BEGIN
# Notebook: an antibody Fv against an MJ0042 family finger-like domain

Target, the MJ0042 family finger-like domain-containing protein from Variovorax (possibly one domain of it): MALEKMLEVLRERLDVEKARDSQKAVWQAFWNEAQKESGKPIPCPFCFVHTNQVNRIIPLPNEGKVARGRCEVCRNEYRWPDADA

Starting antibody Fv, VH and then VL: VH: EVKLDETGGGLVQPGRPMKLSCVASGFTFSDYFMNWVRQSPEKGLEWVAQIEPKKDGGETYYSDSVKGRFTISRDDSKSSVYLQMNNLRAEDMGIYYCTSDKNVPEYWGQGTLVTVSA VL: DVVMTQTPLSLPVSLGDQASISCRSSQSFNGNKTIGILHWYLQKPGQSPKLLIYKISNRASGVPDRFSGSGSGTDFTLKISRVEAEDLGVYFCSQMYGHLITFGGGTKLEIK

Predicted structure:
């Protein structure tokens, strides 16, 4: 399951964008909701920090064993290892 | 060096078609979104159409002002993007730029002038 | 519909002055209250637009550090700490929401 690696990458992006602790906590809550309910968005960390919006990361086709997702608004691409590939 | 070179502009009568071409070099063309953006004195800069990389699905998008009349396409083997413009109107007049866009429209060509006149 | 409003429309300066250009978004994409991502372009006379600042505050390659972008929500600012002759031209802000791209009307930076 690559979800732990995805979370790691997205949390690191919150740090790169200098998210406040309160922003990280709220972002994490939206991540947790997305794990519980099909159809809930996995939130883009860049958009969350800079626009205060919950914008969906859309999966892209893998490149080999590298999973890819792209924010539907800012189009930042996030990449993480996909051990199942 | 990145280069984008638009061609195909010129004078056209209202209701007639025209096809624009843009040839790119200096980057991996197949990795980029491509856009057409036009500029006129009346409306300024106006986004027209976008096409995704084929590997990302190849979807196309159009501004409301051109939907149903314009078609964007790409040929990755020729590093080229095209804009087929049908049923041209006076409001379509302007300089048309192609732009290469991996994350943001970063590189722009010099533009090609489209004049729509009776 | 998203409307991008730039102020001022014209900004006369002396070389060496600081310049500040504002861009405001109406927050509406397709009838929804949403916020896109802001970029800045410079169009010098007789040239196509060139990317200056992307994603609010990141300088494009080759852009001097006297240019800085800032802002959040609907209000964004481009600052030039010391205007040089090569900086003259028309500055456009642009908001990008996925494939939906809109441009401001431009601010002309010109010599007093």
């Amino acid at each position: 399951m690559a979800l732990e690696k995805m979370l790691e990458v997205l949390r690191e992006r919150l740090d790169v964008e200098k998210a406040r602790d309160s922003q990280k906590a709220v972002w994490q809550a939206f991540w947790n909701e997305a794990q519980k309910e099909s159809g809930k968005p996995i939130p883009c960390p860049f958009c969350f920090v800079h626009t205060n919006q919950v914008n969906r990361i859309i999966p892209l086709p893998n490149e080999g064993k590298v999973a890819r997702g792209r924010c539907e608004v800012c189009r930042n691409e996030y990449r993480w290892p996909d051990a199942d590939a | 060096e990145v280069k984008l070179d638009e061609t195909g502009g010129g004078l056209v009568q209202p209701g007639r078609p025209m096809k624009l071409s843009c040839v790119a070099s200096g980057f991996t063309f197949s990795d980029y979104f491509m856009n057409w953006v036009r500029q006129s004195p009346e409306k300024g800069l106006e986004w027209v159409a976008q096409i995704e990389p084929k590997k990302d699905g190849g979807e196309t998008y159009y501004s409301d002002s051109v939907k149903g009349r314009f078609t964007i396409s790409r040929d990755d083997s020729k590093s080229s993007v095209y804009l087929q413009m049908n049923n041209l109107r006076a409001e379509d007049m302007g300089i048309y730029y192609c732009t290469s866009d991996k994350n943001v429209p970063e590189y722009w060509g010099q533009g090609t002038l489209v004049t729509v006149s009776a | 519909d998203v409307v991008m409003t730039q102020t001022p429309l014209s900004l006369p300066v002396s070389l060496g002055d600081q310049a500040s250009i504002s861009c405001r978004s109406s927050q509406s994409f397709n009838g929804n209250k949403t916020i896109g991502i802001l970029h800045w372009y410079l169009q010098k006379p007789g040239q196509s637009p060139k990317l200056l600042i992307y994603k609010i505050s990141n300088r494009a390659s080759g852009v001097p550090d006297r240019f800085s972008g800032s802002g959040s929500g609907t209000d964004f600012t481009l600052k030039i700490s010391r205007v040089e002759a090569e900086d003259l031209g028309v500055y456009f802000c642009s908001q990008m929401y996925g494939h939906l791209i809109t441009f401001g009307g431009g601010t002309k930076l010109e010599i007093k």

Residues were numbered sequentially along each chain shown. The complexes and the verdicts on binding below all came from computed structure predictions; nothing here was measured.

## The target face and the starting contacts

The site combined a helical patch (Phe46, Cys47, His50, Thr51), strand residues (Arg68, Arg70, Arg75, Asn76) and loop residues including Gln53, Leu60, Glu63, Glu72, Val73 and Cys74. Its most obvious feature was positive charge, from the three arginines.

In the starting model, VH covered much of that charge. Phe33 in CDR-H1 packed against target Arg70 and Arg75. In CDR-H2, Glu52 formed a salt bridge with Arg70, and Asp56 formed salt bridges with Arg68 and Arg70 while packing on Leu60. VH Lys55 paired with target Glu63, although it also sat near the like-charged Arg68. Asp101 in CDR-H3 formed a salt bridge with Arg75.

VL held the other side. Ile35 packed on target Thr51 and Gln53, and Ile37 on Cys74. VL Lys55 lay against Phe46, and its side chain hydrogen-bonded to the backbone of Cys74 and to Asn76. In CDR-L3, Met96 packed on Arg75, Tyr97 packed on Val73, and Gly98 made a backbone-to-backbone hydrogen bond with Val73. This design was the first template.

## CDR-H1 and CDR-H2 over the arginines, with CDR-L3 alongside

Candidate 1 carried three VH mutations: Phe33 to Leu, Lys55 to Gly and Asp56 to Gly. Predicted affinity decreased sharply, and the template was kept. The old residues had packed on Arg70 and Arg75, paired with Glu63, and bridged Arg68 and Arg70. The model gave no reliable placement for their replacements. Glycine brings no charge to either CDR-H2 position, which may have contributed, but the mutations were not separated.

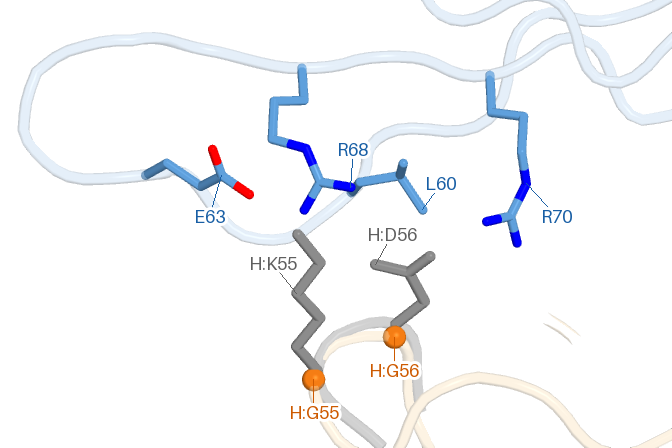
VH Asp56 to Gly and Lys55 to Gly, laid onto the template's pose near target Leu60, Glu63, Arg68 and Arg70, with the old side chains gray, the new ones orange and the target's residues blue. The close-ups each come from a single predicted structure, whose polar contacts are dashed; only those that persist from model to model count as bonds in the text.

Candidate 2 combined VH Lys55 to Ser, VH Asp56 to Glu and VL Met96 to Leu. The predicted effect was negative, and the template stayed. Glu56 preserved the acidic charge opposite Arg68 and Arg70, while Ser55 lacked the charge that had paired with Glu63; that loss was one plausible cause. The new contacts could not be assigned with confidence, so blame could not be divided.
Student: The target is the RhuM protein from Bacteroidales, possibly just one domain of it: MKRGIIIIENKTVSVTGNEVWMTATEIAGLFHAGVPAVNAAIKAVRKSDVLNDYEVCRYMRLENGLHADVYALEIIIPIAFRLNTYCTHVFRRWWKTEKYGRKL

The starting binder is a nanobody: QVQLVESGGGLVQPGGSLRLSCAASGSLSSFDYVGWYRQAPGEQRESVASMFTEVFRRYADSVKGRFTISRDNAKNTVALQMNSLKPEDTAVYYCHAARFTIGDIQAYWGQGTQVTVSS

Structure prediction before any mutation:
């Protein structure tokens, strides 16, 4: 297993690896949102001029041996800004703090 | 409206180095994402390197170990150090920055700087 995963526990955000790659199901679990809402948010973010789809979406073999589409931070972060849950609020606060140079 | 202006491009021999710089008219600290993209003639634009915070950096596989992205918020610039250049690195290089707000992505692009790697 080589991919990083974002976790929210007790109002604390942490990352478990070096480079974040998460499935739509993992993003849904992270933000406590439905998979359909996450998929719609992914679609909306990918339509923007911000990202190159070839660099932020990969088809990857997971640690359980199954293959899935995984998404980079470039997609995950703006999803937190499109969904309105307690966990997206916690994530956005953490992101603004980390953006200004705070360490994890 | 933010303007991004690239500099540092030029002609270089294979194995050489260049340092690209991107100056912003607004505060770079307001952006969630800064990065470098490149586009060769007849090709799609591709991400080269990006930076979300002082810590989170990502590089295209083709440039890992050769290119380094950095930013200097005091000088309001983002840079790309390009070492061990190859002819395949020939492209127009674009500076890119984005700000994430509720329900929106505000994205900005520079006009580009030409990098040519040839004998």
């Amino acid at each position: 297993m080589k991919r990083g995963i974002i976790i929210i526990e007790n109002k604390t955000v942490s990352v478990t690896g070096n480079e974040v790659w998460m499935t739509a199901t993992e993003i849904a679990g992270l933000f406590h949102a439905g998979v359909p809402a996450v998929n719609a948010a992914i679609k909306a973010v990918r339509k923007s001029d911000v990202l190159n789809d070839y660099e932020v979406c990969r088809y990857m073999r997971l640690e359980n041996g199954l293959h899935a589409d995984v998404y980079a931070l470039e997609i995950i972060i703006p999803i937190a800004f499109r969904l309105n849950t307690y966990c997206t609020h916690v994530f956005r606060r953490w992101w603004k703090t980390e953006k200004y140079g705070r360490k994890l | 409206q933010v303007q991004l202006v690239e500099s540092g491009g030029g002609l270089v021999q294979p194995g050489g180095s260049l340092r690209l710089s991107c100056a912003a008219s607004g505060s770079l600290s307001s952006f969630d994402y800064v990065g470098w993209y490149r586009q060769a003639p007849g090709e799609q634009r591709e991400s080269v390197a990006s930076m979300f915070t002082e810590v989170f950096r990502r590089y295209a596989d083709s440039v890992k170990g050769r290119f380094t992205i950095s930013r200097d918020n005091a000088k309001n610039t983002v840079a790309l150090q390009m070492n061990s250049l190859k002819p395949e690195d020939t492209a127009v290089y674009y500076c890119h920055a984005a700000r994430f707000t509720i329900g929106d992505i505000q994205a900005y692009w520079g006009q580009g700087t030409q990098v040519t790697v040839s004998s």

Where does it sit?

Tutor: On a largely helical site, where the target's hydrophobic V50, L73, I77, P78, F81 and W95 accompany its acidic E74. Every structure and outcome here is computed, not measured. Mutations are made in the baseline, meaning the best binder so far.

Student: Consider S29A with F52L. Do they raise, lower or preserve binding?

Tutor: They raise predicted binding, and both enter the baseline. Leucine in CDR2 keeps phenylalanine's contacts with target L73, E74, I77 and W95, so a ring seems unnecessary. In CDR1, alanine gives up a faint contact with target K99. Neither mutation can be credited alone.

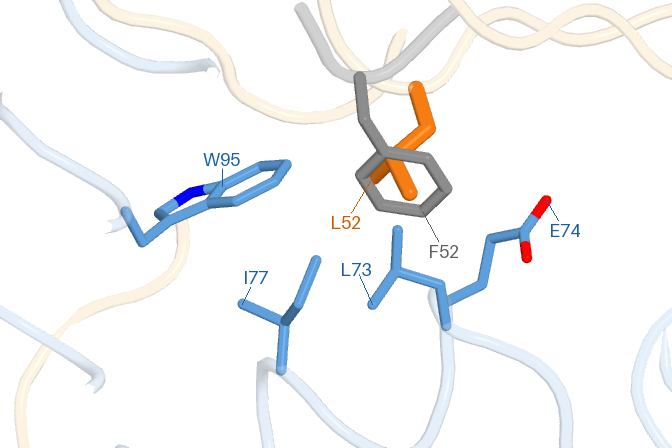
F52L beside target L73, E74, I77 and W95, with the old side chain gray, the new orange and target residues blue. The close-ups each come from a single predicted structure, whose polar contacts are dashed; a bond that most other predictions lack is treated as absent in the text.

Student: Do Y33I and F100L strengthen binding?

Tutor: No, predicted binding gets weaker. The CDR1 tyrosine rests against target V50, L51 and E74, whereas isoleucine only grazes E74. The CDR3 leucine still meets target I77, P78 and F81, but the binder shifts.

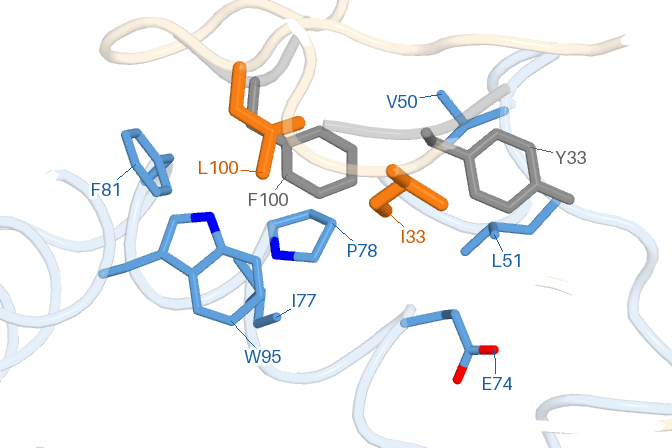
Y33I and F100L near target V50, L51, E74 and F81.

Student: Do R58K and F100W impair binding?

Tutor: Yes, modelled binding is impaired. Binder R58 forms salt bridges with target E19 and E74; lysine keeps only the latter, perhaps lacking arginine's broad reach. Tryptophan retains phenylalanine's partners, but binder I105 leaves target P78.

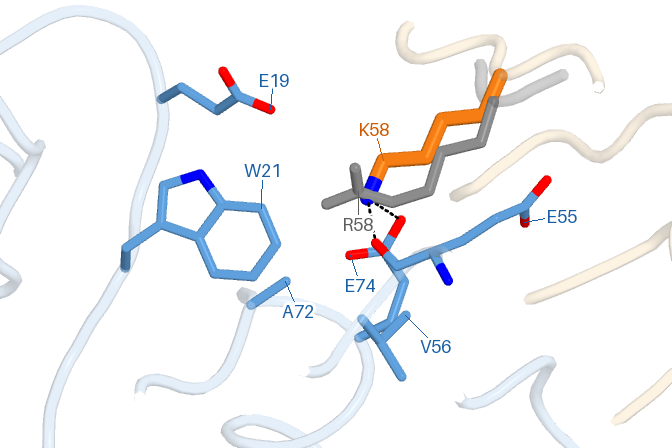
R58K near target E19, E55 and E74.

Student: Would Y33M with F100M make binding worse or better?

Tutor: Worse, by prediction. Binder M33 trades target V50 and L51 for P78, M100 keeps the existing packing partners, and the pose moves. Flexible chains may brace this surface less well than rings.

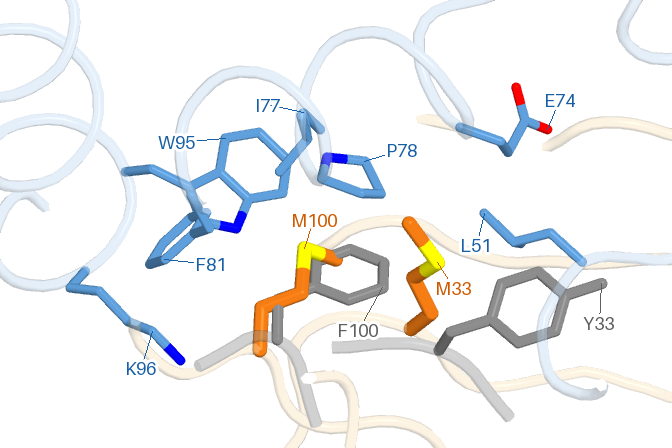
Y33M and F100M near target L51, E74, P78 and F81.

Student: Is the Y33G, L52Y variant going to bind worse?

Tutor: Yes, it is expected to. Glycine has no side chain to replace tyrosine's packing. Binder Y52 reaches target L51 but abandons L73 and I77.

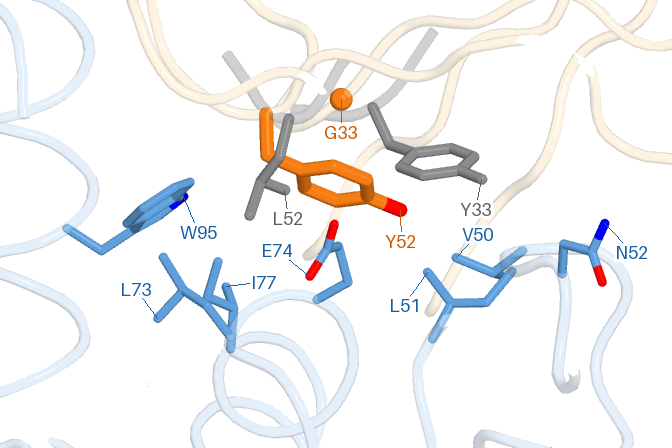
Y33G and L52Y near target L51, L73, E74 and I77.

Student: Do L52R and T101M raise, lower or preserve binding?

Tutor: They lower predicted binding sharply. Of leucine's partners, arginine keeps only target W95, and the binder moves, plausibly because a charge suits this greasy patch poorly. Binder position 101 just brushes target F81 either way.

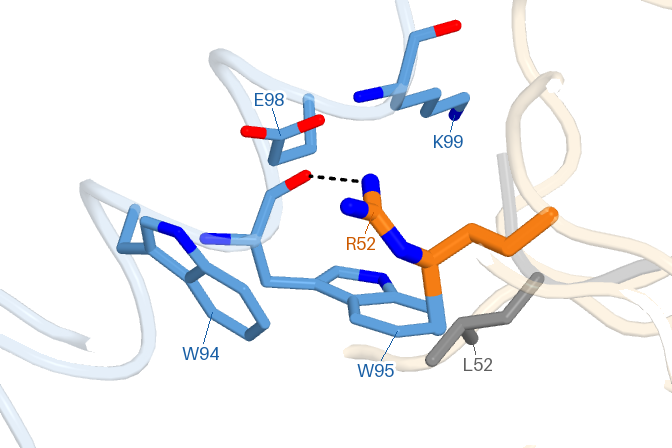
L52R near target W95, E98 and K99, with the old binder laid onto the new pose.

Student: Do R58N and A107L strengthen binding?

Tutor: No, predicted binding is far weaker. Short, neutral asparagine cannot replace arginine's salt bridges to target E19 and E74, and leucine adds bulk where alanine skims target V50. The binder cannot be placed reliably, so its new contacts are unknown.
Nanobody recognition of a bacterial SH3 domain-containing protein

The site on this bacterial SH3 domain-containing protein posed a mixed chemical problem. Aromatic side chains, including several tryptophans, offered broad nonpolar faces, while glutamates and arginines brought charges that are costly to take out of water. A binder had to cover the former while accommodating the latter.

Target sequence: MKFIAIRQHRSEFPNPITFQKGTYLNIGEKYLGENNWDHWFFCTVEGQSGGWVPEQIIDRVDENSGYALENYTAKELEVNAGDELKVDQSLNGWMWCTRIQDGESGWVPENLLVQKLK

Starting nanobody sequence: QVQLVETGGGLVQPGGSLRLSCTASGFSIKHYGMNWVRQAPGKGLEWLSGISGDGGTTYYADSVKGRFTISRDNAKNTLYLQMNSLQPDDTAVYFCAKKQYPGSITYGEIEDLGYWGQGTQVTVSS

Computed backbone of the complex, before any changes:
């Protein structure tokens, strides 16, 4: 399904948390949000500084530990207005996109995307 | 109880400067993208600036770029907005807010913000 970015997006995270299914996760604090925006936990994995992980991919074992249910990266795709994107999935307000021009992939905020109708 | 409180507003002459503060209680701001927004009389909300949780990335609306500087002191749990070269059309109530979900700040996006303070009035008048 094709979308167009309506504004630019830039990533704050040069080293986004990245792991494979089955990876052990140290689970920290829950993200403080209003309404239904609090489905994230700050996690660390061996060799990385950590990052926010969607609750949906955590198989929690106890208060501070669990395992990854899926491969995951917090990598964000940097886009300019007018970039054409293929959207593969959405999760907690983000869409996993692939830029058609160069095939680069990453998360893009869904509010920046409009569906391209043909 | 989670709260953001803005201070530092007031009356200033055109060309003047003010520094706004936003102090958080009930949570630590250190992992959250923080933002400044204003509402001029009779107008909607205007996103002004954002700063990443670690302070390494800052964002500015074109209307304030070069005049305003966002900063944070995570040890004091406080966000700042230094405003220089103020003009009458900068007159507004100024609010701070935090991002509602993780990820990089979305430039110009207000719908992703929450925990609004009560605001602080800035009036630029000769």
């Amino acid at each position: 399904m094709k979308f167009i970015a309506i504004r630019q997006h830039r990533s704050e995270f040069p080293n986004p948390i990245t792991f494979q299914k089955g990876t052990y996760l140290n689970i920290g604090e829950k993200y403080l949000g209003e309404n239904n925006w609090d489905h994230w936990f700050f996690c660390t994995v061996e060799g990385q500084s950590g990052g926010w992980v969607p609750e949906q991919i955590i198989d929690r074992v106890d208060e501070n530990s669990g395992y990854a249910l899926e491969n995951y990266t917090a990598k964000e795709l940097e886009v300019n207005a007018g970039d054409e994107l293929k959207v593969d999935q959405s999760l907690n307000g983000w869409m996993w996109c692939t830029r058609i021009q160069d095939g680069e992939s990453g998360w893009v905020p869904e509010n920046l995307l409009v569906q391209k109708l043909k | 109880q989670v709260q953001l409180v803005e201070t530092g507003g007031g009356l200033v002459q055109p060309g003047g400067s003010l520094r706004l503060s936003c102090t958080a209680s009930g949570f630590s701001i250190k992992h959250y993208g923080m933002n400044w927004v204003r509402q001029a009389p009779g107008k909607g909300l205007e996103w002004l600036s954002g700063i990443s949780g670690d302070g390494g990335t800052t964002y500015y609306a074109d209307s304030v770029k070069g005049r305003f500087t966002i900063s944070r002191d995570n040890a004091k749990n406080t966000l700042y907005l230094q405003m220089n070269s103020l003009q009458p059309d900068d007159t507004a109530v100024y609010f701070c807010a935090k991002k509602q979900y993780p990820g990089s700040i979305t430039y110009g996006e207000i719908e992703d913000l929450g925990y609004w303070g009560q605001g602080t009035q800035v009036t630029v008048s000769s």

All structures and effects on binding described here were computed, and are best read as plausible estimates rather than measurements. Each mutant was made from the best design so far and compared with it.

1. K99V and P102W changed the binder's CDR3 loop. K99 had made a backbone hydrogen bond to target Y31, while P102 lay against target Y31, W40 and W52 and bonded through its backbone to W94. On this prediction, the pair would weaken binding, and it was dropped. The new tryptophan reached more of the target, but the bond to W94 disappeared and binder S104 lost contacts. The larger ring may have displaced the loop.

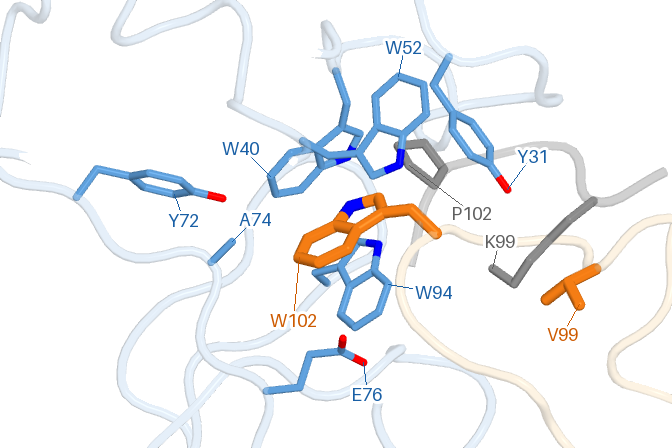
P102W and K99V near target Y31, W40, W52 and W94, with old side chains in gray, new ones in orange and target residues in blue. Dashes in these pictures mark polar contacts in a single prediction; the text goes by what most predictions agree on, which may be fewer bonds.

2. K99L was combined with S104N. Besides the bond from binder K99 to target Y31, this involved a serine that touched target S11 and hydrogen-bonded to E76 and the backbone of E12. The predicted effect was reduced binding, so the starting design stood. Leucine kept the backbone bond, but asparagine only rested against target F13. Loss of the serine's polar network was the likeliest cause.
END
**To do**.
Having found the line with "Student: Consider S29A" and the line with "Student: Do Y33I" in the material above, write out exactly those two and every line between, leaving the pictures out.

**Reply**.
Student: Consider S29A with F52L. Do they raise, lower or preserve binding?

Tutor: They raise predicted binding, and both enter the baseline. Leucine in CDR2 keeps phenylalanine's contacts with target L73, E74, I77 and W95, so a ring seems unnecessary. In CDR1, alanine gives up a faint contact with target K99. Neither mutation can be credited alone.

F52L beside target L73, E74, I77 and W95, with the old side chain gray, the new orange and target residues blue. The close-ups each come from a single predicted structure, whose polar contacts are dashed; a bond that most other predictions lack is treated as absent in the text.

Student: Do Y33I and F100L strengthen binding?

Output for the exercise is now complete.